Babies, Bigotry and 9/11



By Richard Morin
Thursday, March 23, 2006; Page A02

http://www.washingtonpost.com/wp-dyn/content/article/2006/03/22/AR2006032202205.html

The ugly wave of anti-Arab feelings immediately after
Sept. 11, 2001, may have been responsible for a sharp
increase in the incidence of premature and
low-birth-weight babies born to women of Arab descent
in the United States in the months that followed the
terrorist attacks.

The evidence is circumstantial but compelling,
epidemiologist Diane S. Lauderdale of the University
of Chicago says in the latest issue of Demography.

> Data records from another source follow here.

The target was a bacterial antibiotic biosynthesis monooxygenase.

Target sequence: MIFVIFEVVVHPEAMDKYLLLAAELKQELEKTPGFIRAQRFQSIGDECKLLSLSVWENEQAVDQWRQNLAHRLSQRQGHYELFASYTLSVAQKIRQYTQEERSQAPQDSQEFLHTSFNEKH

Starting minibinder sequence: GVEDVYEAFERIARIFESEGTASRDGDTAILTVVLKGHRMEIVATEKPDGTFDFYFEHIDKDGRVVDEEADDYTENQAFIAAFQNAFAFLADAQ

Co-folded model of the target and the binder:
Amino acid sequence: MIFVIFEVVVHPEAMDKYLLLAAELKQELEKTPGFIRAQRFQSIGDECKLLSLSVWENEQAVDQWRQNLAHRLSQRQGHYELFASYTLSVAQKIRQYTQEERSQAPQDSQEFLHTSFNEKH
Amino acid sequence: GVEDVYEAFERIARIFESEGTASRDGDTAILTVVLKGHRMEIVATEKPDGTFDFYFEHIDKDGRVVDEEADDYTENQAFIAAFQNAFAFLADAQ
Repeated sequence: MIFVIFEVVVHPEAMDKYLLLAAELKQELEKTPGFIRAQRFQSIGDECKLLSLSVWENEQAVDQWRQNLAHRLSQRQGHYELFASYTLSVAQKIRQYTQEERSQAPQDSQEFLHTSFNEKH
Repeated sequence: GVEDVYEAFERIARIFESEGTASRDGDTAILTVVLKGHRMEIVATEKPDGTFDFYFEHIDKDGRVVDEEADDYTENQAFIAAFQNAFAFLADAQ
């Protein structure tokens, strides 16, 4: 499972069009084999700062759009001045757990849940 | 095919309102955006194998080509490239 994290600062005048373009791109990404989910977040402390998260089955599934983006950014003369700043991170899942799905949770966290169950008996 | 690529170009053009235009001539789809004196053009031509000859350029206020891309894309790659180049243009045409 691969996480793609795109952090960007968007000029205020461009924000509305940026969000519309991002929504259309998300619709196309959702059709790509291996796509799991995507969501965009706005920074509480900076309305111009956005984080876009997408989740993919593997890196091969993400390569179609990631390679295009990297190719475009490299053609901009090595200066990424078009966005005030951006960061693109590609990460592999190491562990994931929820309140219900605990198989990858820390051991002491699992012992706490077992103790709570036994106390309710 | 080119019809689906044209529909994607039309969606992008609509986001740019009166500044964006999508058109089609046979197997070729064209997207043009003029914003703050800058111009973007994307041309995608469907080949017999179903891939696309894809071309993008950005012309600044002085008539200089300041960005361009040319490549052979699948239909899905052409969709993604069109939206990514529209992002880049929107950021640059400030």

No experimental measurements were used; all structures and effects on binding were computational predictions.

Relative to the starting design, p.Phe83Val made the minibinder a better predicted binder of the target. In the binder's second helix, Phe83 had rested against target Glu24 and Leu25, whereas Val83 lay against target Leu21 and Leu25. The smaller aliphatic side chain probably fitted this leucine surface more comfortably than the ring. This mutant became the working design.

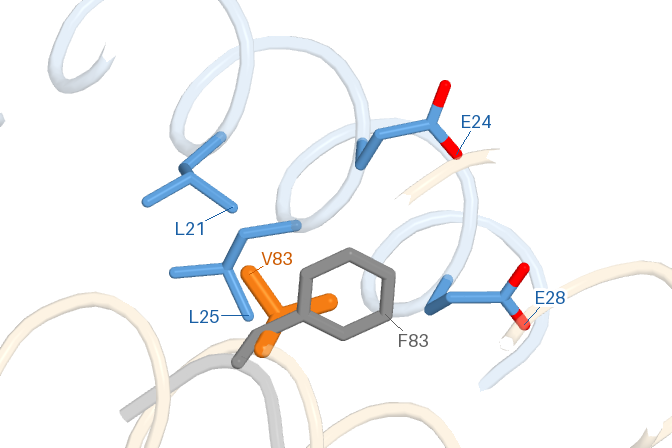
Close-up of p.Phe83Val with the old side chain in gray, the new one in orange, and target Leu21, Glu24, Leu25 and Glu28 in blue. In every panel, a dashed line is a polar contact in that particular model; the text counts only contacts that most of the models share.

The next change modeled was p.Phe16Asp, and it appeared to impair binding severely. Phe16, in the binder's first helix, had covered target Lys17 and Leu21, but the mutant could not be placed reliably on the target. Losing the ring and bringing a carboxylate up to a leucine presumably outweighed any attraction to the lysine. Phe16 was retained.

Other researchers studying black women previously have
found that stress caused by discrimination boosted
production of certain hormones to levels harmful to a
developing fetus. To find out whether anti-Arab
feelings after 9/11 produced a similar effect in
expectant Arab or Arab American mothers, Lauderdale
turned to birth records collected from 2000 to 2002 in
California, where reported hate crimes tripled after
the terrorist strikes, mostly because of anti-Arab and
anti-Muslim incidents.

Lauderdale identified more than 15,000 mothers with
distinctive Arab last names. She found that those
women who gave birth six months after 9/11 were 34
percent more likely have a low-birth-weight baby than
those who gave birth in the same six-month period a
year earlier. Post-9/11 babies also were 50 percent
more likely to be born prematurely.

She also found that babies with distinctively Arab
first names as well as last names -- suggesting that
their parents were either more recent arrivals or less
assimilated -- were twice as likely to be underweight
after 9/11.

Significantly, there was no change in the rate of
either premature births or low-birth-weight babies
among other women during the same time periods.